What is an excellent algebraic space? What does it mean to say that an algebraic space $S$ is excellent? One knows that excellence of a Noetherian ring is not a property that is etale local (that is, excellence cannot be checked over an etale cover; there are counterexamples in EGA). Thus I wonder: what does excellence actually mean in the context of algebraic spaces? 
The question comes from looking at this paper http://imrn.oxfordjournals.org/content/2006/75273 of Max Lieblich. He uses the phrase "excellent algebraic space" five times in the paper without discussing its meaning (as far as I can tell), so I presume the notion is standard. I would be very grateful if someone could explain what it means.
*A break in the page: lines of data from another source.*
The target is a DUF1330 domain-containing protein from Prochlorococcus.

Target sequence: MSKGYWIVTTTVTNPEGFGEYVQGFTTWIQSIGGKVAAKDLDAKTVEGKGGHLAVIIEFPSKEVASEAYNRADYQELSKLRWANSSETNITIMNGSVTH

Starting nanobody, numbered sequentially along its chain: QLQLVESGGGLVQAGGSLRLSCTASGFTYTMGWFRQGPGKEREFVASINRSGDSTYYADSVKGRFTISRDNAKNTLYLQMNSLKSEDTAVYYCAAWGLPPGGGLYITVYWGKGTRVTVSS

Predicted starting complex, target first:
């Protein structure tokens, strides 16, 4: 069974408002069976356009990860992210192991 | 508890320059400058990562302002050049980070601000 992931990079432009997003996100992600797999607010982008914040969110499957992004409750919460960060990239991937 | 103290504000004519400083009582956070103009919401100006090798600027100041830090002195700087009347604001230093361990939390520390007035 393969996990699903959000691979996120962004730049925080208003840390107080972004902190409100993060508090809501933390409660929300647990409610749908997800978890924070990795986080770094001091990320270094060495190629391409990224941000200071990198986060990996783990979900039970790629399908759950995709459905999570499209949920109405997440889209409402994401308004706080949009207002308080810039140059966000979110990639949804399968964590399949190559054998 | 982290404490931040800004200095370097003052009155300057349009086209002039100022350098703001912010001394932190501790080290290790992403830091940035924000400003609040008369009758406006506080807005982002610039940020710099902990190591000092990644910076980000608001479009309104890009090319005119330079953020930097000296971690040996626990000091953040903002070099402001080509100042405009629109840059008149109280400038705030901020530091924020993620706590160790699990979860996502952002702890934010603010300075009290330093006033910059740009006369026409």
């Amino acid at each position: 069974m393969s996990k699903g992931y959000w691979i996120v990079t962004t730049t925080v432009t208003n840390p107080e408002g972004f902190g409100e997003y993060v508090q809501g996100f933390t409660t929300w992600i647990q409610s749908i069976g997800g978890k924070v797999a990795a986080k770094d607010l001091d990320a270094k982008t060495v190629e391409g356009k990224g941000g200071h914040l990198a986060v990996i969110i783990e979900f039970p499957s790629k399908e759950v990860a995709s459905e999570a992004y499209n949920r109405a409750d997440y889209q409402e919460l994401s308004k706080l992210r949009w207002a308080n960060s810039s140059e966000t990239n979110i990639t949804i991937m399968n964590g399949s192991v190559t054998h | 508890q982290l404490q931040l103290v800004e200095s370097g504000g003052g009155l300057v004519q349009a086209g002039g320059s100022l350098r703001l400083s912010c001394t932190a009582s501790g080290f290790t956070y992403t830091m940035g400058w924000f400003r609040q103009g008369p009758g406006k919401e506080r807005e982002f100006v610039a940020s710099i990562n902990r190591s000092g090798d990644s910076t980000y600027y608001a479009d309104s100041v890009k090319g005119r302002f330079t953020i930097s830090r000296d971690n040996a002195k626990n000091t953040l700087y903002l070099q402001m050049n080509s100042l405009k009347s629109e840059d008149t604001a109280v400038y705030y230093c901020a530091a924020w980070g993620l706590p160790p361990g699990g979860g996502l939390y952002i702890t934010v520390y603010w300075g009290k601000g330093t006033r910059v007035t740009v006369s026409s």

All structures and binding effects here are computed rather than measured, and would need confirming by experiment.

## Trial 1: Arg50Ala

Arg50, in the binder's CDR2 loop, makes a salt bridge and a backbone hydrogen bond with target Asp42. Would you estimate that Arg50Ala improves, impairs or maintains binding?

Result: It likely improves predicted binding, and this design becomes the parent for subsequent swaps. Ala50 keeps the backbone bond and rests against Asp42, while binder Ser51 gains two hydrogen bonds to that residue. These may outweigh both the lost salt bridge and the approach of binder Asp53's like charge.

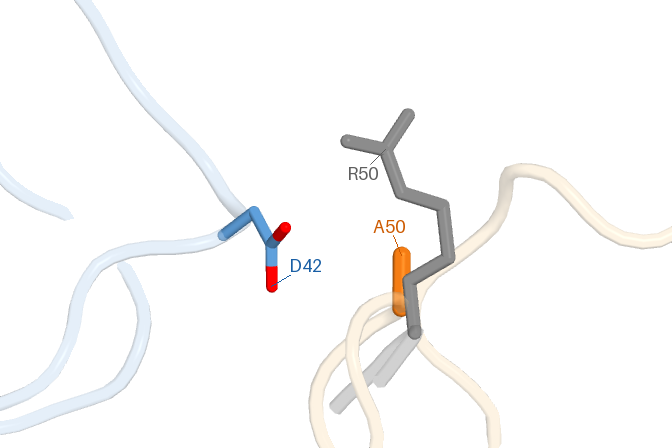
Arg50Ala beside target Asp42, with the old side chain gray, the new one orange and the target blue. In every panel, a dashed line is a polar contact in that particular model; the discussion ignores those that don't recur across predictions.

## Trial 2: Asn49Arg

 A: Let $X$ be a Noetherian algebraic space.
We say $X$ is quasi-excellent if the following equivalent conditions hold: (1) for every scheme $U$ and etale morphism $U \to X$ the scheme $U$ is quasi-excellent, and (2) for some scheme $U$ and surjective etale morphism $U \to X$ the scheme $U$ is quasi-excellent.
We say $X$ is universally catenary if for every quasi-separated morphism $Y \to X$ locally of finite type, the topological space $|Y|$ of $Y$ is catenary. (Note that the space $|Y|$ is a sober locally Noetherian topological space.)
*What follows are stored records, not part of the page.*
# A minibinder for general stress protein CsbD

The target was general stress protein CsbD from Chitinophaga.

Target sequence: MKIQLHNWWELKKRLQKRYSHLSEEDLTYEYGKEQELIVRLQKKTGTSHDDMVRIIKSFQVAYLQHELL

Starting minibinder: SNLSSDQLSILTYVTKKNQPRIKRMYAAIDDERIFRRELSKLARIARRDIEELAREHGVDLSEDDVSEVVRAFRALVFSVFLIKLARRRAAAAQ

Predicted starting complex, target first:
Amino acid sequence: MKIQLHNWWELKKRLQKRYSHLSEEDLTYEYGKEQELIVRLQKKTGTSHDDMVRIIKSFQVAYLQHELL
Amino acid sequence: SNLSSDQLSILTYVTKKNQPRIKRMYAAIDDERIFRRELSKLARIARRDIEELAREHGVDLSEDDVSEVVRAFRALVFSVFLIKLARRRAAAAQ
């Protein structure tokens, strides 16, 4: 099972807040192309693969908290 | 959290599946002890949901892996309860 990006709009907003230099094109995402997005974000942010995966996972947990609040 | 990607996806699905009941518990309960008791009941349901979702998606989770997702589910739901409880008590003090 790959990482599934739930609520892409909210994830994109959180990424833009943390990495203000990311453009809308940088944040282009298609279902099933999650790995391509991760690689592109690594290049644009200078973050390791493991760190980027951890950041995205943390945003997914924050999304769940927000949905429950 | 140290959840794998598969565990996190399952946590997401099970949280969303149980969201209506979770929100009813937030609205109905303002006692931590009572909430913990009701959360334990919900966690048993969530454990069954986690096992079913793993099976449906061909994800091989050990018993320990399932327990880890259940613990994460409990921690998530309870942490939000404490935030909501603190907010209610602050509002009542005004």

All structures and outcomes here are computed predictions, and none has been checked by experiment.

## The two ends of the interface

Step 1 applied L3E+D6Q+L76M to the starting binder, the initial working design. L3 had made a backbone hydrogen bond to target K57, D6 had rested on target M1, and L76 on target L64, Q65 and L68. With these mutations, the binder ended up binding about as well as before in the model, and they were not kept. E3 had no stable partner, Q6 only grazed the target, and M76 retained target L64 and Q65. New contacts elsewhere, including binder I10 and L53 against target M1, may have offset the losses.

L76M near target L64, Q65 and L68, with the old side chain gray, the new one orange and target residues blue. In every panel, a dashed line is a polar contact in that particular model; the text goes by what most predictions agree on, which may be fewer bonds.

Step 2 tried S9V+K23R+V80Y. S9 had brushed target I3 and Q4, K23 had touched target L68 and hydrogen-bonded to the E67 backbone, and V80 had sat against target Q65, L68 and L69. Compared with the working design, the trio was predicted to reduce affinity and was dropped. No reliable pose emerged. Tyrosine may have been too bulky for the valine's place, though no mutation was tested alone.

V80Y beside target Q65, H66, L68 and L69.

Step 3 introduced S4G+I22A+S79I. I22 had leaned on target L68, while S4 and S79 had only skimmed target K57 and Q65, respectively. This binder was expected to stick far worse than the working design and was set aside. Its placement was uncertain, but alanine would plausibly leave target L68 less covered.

We say $X$ is excellent if it is quasi-excellent and universally catenary.
Discussion: The problem with this definition is that it is hard to check (so it is not clear that there exist excellent algebraic spaces, besides the ones we know about, namely algebraic spaces of finite type over an excellent base scheme). On the other hand, everywhere in Max's paper you can replace excellent by quasi-excellent. In fact, in order to use Artin's results on representability all you need is to work over a base where the local rings are G-rings. Moreover, to establish a stack is algebraic, you may work etale locally on the base (if I understand correctly, this is how the algebraic space you are talking about arises in his paper), hence you can always assume the base is a scheme.